WHAT TO DO — Filter the entries for the string "loop". Copy each line that has it.

***** ENTRIES PROVIDED *****

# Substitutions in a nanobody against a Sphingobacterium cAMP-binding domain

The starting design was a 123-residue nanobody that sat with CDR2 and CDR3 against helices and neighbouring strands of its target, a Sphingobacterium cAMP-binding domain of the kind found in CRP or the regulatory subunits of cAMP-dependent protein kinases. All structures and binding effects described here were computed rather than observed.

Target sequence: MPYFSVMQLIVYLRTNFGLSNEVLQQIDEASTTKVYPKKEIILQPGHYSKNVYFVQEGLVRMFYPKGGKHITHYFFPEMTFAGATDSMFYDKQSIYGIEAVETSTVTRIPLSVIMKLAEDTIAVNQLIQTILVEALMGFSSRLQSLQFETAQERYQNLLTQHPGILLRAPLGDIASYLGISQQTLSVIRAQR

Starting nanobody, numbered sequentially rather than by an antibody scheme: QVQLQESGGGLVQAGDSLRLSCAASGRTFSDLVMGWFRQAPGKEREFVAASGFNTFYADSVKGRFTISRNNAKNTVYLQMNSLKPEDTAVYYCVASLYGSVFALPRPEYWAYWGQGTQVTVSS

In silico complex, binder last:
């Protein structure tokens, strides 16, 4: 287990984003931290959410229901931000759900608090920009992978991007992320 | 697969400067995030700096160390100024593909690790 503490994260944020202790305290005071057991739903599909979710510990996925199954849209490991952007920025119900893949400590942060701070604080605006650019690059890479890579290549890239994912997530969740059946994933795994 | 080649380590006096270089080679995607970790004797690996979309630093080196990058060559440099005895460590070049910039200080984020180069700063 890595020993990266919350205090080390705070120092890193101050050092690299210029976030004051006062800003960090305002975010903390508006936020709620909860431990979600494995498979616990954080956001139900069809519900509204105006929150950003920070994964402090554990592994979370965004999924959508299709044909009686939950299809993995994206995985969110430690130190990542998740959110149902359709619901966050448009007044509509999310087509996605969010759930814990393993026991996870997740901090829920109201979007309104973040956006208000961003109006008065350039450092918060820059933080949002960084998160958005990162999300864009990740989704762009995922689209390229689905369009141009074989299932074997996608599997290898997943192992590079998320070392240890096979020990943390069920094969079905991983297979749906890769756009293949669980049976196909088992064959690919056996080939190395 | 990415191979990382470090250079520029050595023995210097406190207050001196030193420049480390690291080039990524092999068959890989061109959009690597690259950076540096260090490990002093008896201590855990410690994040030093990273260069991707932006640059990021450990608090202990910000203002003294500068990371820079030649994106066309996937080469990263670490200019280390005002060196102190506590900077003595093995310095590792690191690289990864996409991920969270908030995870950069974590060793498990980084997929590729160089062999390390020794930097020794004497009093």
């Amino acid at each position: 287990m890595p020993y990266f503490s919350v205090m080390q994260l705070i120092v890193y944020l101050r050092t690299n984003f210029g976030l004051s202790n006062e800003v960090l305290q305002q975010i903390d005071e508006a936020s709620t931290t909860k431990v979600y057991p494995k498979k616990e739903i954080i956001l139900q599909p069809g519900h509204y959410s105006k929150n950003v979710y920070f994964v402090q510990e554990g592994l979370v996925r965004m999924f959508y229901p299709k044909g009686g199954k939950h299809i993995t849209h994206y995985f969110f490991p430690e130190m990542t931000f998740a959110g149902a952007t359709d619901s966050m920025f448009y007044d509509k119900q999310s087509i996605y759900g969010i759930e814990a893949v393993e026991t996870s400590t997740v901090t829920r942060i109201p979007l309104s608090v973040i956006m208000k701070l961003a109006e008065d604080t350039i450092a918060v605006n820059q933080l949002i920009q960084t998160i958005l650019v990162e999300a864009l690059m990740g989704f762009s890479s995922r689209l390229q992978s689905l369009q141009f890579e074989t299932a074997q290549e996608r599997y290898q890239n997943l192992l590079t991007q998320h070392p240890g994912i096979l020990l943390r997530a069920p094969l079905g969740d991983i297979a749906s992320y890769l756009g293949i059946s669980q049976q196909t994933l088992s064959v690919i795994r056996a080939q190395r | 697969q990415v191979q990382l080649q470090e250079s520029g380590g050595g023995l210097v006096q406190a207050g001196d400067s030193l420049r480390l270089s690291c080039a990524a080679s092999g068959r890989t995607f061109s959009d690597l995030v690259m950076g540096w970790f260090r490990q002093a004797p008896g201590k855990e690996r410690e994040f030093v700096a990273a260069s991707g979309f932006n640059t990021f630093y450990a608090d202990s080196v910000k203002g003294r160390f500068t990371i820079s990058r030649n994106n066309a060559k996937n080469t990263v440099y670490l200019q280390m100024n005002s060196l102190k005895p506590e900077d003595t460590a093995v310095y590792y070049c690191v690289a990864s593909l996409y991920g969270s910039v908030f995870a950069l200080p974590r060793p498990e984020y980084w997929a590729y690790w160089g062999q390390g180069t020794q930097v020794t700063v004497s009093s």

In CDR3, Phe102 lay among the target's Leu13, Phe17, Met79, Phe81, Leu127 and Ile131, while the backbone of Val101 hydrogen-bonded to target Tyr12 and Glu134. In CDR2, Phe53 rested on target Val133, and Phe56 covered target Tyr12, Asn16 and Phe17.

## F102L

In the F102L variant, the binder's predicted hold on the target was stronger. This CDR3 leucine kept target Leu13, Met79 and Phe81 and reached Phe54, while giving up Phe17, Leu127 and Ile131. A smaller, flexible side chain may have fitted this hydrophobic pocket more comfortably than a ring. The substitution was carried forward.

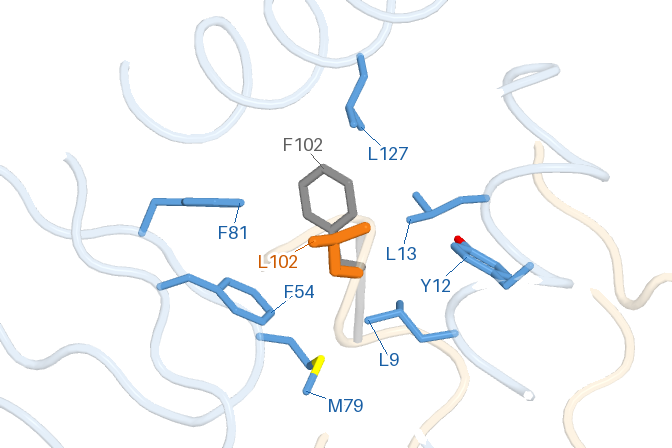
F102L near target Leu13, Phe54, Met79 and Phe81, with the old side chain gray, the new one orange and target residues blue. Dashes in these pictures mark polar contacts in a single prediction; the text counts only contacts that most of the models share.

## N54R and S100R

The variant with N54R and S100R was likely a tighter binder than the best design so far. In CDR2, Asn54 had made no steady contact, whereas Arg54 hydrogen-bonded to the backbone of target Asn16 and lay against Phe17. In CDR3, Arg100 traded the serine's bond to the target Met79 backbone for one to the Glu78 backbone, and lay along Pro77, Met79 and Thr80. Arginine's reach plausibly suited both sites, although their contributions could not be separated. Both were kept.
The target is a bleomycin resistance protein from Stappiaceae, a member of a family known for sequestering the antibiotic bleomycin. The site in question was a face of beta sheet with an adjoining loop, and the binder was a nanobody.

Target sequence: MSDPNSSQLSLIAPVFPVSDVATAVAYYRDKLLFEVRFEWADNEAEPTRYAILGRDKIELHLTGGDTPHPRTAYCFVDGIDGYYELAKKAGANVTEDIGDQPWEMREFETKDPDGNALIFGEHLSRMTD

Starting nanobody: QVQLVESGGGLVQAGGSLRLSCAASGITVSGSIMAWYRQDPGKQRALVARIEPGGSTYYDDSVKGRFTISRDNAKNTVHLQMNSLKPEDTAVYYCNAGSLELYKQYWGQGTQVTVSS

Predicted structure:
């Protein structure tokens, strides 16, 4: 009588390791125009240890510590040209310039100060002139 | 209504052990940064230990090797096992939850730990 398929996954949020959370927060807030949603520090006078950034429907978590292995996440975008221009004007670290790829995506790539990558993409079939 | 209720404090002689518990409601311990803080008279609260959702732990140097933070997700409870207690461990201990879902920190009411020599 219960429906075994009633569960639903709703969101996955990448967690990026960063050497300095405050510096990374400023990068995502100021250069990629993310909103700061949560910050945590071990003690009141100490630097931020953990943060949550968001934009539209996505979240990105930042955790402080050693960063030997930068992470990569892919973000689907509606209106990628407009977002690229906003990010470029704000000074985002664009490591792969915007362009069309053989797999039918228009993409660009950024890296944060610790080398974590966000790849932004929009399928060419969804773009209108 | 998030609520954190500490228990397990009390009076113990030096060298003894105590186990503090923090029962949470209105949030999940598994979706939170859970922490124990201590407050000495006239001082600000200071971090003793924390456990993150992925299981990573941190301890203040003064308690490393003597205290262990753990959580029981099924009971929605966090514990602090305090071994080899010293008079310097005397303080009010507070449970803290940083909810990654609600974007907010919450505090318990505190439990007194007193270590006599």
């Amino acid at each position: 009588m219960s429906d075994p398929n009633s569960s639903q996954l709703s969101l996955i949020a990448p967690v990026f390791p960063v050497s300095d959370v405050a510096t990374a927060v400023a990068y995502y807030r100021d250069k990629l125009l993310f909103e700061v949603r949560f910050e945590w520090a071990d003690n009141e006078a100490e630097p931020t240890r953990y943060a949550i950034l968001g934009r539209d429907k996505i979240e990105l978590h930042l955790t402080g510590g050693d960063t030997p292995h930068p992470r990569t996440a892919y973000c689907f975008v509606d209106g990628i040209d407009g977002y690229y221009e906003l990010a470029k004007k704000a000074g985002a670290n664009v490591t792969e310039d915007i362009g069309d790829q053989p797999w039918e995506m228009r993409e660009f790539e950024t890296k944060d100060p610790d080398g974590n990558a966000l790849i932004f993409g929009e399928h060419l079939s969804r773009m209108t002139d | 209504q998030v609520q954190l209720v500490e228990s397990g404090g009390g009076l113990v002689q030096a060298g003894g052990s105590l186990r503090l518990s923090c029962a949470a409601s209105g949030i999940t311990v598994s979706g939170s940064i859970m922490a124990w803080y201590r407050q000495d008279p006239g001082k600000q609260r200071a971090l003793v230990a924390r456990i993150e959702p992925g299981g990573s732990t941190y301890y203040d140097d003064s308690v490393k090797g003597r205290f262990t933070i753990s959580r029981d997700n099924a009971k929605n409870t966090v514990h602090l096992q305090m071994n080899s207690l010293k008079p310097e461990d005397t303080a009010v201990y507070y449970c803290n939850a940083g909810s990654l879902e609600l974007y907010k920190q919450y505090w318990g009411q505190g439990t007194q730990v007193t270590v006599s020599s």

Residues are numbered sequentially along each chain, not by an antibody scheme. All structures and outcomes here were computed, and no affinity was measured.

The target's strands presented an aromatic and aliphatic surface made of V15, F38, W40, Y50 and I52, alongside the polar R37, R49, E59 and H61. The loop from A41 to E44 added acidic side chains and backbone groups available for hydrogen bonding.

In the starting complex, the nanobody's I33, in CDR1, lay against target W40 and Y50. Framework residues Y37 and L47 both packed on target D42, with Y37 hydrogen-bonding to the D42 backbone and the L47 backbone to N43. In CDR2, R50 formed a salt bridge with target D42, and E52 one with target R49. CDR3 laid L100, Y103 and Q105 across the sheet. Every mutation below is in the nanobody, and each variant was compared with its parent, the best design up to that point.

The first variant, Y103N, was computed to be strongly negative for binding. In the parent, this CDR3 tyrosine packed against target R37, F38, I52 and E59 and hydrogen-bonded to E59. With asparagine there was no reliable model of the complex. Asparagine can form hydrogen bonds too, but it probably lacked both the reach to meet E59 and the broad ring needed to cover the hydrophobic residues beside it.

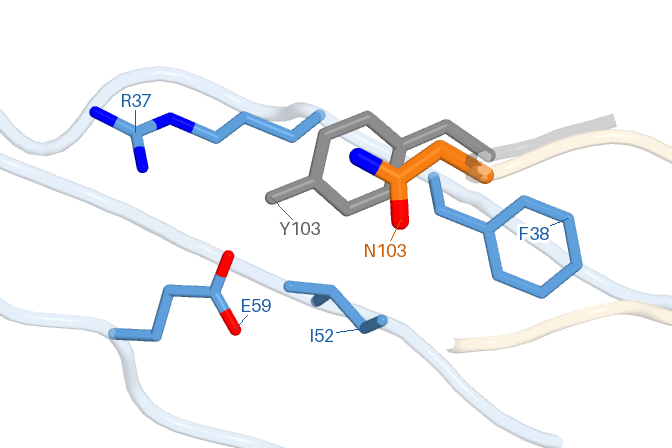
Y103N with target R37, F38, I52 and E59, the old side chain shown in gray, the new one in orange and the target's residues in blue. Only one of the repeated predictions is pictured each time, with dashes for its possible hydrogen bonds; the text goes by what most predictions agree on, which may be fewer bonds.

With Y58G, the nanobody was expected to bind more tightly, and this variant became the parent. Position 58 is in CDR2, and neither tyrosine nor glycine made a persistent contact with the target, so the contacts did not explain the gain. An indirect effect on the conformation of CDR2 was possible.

*****

FINISHED EXERCISE —
The target is a bleomycin resistance protein from Stappiaceae, a member of a family known for sequestering the antibiotic bleomycin. The site in question was a face of beta sheet with an adjoining loop, and the binder was a nanobody.
The target's strands presented an aromatic and aliphatic surface made of V15, F38, W40, Y50 and I52, alongside the polar R37, R49, E59 and H61. The loop from A41 to E44 added acidic side chains and backbone groups available for hydrogen bonding.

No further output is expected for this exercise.